Eaheart's remains were found Friday evening in an area where a search and rescue dog, a black Lab named Ruby, indicated they might be.
“There's a process for a decomposing body, and under water, it is slowed considerably,” Gisselbrecht said. The process emits gases, and the gases rise to the surface.
They searched in the location where Ruby got excited, biting at the water.
They still weren't sure they had found Eaheart, though. As Gisselbrecht noted, “There are a lot of people missing in that lake.”
A remote-operated vehicle deployed at the bottom of the lake in the area first found a Navy Marine Corps flying boot.
“We looked around, and did find remains,” Gisselbrecht said. They immediately ceased the search and took their video evidence to the Lake County deputy coroner.
The team that found the remains spent the weekend informing Eaheart's family, Viola Pinkerman Lewis and the U.S. Navy.
The Navy will decide whether to send its own team to recover the remains, or whether to have Gisselbrecht's team do so, possibly under Navy supervision.
The Navy will decide later this week, Gisselbrecht said.
Eaheart's great-nephew, Jay Ranstrom of Missoula, represented the family at the press conference.
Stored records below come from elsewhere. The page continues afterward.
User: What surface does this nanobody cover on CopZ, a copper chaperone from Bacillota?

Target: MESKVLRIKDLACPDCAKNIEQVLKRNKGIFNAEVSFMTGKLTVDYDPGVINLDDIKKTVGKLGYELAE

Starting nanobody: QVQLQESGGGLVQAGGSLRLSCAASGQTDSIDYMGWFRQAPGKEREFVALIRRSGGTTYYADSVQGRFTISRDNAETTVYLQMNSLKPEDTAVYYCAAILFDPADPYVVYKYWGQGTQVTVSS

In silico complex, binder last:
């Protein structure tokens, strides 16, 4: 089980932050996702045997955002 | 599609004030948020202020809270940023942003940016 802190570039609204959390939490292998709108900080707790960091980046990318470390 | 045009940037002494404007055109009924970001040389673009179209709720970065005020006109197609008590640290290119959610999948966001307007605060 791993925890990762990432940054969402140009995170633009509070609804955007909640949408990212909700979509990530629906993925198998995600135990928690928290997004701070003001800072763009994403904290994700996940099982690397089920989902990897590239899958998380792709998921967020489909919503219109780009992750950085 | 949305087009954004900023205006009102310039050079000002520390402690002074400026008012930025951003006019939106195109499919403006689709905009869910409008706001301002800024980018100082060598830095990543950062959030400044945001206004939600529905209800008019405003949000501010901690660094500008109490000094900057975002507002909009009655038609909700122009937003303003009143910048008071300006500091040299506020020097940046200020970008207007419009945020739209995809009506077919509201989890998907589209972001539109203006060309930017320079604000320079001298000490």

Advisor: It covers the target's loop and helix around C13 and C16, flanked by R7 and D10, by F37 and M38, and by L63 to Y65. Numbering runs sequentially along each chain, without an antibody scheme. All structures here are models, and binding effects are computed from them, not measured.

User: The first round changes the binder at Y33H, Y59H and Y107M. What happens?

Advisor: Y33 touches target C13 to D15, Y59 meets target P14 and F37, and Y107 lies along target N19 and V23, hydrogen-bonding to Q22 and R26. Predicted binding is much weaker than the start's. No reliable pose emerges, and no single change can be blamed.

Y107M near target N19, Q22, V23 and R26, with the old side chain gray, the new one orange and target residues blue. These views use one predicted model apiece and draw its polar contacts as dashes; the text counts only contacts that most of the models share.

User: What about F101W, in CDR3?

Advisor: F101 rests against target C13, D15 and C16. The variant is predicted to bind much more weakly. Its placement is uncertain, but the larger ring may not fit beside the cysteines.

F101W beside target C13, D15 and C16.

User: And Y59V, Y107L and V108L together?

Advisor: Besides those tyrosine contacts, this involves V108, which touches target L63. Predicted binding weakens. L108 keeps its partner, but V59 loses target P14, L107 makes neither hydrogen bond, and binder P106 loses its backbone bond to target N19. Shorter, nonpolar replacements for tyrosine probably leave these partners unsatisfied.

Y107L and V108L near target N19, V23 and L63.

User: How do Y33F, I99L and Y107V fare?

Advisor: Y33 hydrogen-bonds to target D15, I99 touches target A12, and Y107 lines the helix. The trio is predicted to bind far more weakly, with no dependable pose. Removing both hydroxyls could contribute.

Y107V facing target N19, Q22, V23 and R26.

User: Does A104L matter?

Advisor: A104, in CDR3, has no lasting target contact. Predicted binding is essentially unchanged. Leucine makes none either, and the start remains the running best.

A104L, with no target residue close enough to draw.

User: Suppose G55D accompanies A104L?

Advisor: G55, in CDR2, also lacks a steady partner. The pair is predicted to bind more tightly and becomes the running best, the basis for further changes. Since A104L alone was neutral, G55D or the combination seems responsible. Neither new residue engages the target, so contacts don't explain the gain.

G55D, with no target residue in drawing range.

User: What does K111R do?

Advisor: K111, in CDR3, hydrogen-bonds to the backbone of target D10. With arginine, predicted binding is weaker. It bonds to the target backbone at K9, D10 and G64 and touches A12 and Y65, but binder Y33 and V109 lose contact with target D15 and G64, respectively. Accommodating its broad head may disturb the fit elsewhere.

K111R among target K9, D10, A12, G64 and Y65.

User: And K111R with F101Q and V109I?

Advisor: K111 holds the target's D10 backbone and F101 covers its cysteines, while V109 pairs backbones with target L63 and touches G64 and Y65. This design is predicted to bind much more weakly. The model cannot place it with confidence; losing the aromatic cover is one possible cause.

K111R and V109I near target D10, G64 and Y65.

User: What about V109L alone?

He said the family decided to have the remains brought up, and a private funeral and burial would be held later.
Vi Lewis, the one-time Western Airlines stewardess and Eaheart's fiance in 1960, was present with her husband Escoe as well. Originally skeptical of the search, she said now she's glad her one-time fiance has finally been located.
A seven-day search in 1960 recovered Eaheart's helmet, which had brain matter inside it, indicating the pilot was dead.
But because of the depth of the water and the technology available then, the plane was never located and a body never recovered.
Gisselbrecht became interested in the flight of Capt. John Eaheart in 1991 after hearing some of the tall tales associated with it.
His search involved a sonar-recovery team from Boise, Idaho, Gene and Sandy Ralston, who have been involved in several well-known investigations, including the Laci Peterson murder, and many other people.
Asked how much of his own money he's spent on this quest, Gisselbrecht said it didn't matter.
“Money wasn't the issue,” he said. “This was about restoring a Marine's honor.”